West Ham can burst Newcastle bubble as David Moyes plots statement win

The mood among West Ham fans leaving the London Stadium on Sunday was rather like that of a group of students emerging blinking into the sunlight after a two-hour lecture.

Relieved to have got through it, they regaled one another with tales of the exact moment they drifted off and ummed and ahhed about whether or not to pop down the pub.

However crucial they might be, grim 1-0 wins over Southampton do not, it turns out, evoke extreme emotion.

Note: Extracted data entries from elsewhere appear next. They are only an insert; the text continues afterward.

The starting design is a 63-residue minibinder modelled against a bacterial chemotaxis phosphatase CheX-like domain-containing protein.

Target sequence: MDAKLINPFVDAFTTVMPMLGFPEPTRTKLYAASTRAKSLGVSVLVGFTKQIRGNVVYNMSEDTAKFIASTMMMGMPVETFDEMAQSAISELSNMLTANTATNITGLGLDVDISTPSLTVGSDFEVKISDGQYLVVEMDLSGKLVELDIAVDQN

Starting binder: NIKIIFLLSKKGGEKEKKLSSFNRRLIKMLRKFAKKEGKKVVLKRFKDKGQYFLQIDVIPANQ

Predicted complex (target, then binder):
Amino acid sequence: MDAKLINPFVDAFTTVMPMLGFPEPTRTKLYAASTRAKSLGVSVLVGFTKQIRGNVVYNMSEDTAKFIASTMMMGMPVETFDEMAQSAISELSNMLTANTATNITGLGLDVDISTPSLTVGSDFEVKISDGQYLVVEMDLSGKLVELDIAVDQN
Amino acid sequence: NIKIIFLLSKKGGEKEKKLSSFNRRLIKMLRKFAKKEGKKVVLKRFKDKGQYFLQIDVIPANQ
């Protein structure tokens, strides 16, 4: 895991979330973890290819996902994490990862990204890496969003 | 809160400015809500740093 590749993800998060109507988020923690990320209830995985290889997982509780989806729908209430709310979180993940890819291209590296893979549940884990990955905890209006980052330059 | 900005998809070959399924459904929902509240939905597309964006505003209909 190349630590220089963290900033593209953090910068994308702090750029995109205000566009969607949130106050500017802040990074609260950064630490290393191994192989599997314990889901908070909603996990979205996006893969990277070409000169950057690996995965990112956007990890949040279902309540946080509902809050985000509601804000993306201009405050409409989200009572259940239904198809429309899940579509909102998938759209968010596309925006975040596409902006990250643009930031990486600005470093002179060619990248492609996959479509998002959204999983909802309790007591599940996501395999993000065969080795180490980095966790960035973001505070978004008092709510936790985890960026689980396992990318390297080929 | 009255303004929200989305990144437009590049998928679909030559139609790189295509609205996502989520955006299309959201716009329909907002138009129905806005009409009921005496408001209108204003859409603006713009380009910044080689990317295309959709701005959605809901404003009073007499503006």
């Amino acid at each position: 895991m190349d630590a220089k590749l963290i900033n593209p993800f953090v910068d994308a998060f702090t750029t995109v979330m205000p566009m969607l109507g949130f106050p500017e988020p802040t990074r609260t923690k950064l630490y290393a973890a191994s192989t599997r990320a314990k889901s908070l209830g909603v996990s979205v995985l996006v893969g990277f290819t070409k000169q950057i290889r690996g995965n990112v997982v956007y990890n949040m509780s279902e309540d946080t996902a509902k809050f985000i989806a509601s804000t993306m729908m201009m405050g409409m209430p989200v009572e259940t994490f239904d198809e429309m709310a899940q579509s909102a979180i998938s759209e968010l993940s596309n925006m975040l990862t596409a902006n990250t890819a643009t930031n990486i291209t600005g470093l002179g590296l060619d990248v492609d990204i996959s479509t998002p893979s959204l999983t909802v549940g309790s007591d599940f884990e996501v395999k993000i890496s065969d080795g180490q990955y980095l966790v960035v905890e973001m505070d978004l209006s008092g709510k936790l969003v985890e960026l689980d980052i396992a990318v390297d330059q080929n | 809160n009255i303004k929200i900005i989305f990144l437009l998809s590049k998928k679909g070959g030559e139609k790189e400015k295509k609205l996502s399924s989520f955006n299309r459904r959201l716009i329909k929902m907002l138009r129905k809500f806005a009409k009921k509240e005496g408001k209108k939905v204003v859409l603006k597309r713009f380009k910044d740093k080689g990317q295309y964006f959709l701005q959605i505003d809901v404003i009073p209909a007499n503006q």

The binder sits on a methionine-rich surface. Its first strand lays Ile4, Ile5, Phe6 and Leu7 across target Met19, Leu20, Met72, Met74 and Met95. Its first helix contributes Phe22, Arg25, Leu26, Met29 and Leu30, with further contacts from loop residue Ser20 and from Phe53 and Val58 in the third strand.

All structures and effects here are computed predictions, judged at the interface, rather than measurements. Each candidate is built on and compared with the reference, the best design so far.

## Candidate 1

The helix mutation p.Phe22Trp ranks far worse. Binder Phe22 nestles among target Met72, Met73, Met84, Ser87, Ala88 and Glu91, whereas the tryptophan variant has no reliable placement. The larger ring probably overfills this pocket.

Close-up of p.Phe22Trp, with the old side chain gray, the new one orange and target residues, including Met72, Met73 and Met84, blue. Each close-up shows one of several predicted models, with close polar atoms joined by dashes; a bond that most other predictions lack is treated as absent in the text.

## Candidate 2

A lack of showpiece successes and famous nights has been just one of many glaring failings in comparison to last term, when the Hammers beat Tottenham, Chelsea and Liverpool at home, knocked both Manchester clubs out of the Carabao Cup and toppled Sevilla and Lyon in Europe.

This season, the Hammers have won only seven times in the Premier League, the early-October win over newly-promoted Fulham standing out as the only one of those to come against a team in the top half at the time.

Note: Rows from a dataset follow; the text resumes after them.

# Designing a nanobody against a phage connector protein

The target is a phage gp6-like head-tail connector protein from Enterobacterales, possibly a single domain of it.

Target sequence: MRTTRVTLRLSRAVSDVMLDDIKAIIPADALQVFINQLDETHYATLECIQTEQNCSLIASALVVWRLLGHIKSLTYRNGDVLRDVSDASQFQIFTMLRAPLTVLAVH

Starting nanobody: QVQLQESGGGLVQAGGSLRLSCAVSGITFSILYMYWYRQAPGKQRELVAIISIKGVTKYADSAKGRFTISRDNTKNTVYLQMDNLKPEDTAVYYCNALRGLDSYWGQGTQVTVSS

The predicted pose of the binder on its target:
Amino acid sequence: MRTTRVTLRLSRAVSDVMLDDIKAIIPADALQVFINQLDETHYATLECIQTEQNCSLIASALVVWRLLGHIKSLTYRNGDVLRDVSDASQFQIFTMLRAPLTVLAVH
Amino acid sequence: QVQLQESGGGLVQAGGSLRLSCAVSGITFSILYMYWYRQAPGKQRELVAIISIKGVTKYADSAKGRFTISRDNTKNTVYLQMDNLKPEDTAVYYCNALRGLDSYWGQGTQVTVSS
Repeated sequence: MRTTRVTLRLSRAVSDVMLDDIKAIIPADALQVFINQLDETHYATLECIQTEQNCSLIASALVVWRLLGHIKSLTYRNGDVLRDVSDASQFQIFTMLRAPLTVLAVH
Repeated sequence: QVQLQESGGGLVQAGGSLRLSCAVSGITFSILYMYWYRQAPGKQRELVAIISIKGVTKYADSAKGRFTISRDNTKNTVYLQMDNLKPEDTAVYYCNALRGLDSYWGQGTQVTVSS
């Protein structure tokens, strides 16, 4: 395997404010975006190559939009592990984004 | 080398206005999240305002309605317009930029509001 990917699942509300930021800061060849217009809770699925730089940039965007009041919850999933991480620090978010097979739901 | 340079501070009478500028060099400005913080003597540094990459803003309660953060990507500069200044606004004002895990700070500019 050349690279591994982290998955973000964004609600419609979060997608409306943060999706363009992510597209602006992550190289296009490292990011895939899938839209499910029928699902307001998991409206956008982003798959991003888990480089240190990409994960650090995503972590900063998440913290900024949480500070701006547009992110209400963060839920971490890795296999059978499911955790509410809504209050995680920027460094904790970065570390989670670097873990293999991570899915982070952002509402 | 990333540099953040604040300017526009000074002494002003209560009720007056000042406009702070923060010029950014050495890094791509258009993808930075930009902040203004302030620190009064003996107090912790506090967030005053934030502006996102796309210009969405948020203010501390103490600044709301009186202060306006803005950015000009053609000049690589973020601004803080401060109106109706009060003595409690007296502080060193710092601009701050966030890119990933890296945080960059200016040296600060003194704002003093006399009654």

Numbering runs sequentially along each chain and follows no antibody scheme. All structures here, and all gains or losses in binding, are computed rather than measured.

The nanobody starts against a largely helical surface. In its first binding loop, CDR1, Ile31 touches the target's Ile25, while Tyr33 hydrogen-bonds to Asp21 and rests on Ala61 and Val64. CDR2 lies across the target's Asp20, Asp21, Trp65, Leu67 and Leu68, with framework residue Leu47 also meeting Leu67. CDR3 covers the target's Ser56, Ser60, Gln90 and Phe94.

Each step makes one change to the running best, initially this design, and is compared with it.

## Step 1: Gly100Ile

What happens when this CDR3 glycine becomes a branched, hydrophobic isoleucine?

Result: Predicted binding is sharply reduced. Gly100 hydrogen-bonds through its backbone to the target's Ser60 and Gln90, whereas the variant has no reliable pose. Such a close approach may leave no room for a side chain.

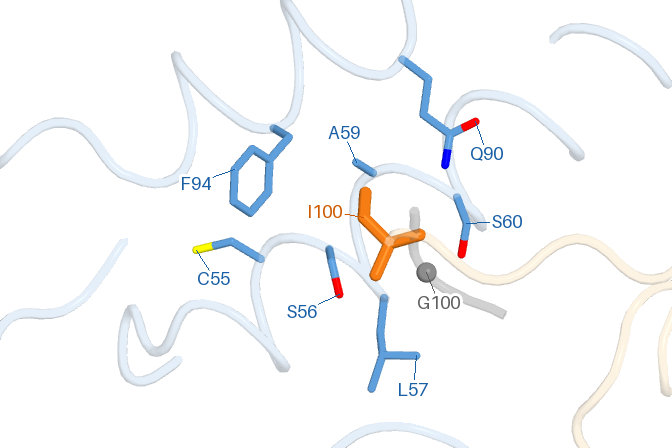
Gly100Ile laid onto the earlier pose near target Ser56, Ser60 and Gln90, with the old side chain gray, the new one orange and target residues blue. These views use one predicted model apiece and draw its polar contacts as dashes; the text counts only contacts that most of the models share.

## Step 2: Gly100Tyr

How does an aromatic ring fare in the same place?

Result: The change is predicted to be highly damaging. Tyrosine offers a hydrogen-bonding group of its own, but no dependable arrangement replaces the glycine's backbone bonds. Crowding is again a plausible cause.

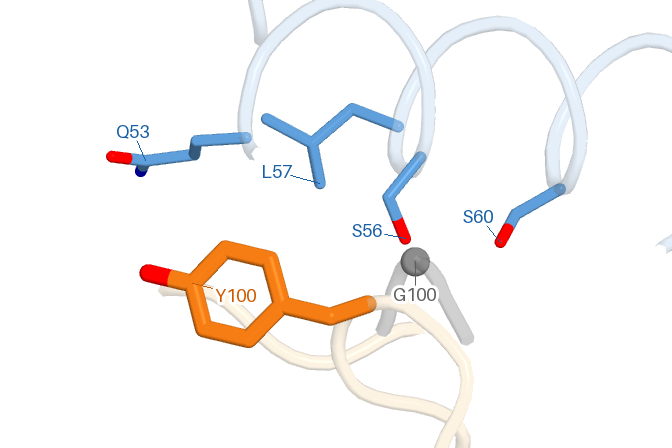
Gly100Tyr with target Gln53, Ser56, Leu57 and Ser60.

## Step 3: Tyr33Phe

Otherwise, there was Steven Gerrard’s struggling Aston Villa back in August, then Wolves, earning Bruno Lage the sack, followed by Bournemouth before Christmas and Everton (the doomed Frank Lampard vintage), Nottingham Forest and Southampton since.

To call the Hammers flat-track bullies would be far too complimentary, but the more recent of those results, coupled with some helpful ones last night as Leicester, Nottingham Forest and Bournemouth all lost, have presented David Moyes’s side with an opportunity to at last put some daylight between themselves and the drop when Newcastle visit the London Stadium tonight.

To do so, though, they will have to do something they have not managed all season — beat a genuinely good team.

Eddie Howe’s side have rediscovered their mojo in recent weeks, having gone five League games without a win either side of a day at Wembley that, the manager conceded, had dominated too much of their focus.

The Magpies head to east London third, within sight of a Champions League berth, and denting their charge with three points tonight would be surely the most commendable feat of West Ham’s campaign.

A 1-1 draw at St James’s Park in February was not far off that at the time, but if the Hammers are to upset one of the big boys before the season is out, it will surely come at home, where they have taken 11 points from 15 since the turn of the year, a run without which they would be all-but down and Moyes, more than likely, sat in a beach bar with Graham Potter and Brendan Rodgers.